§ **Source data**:
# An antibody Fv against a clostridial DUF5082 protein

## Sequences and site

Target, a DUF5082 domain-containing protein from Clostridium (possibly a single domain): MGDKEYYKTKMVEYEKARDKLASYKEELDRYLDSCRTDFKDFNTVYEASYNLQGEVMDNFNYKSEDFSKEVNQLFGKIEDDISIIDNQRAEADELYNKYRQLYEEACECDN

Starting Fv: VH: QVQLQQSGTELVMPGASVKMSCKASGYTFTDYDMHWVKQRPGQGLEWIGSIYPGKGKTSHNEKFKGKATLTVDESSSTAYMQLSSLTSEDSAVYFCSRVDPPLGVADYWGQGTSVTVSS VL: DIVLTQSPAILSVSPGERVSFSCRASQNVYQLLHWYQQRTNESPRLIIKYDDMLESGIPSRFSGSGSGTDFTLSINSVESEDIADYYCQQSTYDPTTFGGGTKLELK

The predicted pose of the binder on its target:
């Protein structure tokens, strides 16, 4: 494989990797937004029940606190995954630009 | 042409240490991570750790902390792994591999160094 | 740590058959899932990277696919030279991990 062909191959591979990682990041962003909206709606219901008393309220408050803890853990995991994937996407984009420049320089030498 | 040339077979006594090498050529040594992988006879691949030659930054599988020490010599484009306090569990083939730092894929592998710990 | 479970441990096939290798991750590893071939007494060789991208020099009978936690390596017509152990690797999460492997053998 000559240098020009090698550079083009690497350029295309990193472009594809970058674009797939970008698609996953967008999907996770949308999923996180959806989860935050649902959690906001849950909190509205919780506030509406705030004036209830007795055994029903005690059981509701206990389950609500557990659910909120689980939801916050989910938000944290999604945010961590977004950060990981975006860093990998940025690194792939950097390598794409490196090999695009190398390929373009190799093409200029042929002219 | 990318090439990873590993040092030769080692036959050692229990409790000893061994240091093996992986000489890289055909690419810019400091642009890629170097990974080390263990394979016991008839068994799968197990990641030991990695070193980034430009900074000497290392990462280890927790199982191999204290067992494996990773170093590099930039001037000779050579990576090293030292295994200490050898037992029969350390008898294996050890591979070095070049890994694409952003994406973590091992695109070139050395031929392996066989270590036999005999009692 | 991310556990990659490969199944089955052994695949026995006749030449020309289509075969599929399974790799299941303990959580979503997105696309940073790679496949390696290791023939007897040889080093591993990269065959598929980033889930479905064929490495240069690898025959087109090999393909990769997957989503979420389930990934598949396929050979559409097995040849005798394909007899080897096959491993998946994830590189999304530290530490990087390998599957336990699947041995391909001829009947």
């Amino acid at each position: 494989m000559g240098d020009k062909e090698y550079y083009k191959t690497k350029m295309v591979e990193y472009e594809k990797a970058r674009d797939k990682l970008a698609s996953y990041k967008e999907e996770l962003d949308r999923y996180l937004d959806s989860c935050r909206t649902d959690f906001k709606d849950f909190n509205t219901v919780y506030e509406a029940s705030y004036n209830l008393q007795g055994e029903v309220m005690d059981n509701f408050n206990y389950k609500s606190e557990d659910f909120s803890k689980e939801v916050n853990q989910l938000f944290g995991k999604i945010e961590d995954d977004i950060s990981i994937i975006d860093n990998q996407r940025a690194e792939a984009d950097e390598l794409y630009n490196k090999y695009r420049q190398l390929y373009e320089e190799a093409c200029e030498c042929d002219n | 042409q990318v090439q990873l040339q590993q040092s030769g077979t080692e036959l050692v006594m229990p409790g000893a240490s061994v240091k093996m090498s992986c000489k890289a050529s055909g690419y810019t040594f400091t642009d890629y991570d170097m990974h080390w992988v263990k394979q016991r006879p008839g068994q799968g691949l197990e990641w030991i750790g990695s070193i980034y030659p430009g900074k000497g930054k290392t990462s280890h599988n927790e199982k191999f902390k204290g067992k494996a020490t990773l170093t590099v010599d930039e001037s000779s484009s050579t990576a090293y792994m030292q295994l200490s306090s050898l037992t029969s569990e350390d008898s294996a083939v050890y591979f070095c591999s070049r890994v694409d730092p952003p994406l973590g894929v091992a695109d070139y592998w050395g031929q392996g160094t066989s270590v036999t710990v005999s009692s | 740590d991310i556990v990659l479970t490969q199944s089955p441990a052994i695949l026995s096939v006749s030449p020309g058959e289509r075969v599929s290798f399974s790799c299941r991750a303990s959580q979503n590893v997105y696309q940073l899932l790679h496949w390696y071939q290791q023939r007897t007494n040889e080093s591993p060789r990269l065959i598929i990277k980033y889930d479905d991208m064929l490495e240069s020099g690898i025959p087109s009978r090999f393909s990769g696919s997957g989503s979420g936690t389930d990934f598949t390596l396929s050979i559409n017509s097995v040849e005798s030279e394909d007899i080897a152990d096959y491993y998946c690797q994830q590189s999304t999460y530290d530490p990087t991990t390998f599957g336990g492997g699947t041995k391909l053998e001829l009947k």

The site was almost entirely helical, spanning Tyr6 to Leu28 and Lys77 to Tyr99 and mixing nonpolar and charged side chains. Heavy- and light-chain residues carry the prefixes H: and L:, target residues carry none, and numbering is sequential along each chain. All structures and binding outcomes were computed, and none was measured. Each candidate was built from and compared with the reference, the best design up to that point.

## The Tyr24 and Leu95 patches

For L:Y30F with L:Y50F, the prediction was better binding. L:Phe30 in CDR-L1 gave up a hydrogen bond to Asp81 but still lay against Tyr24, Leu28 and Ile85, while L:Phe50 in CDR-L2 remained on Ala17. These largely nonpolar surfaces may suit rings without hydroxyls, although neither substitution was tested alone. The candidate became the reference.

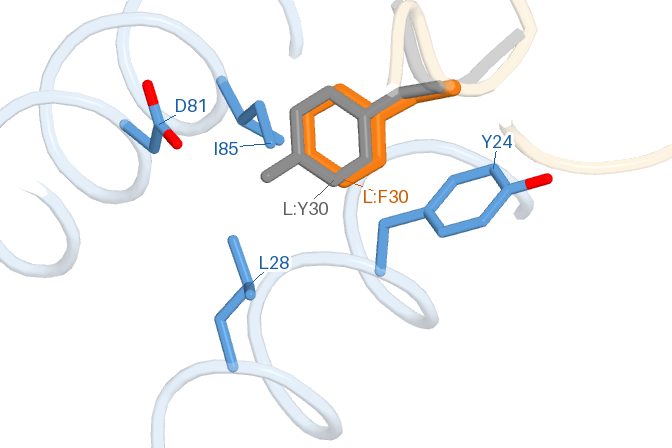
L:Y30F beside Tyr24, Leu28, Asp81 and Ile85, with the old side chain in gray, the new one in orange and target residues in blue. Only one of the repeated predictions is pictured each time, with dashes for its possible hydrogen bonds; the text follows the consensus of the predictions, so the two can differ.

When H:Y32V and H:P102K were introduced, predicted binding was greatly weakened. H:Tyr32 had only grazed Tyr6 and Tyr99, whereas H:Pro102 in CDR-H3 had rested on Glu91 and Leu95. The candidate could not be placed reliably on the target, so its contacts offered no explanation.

§ **Task details**: Retype, exactly and in full, the lines above from the one containing "The site was" through the one containing "For L:Y30F with".

§ **Written response**:
The site was almost entirely helical, spanning Tyr6 to Leu28 and Lys77 to Tyr99 and mixing nonpolar and charged side chains. Heavy- and light-chain residues carry the prefixes H: and L:, target residues carry none, and numbering is sequential along each chain. All structures and binding outcomes were computed, and none was measured. Each candidate was built from and compared with the reference, the best design up to that point.

## The Tyr24 and Leu95 patches

For L:Y30F with L:Y50F, the prediction was better binding. L:Phe30 in CDR-L1 gave up a hydrogen bond to Asp81 but still lay against Tyr24, Leu28 and Ile85, while L:Phe50 in CDR-L2 remained on Ala17. These largely nonpolar surfaces may suit rings without hydroxyls, although neither substitution was tested alone. The candidate became the reference.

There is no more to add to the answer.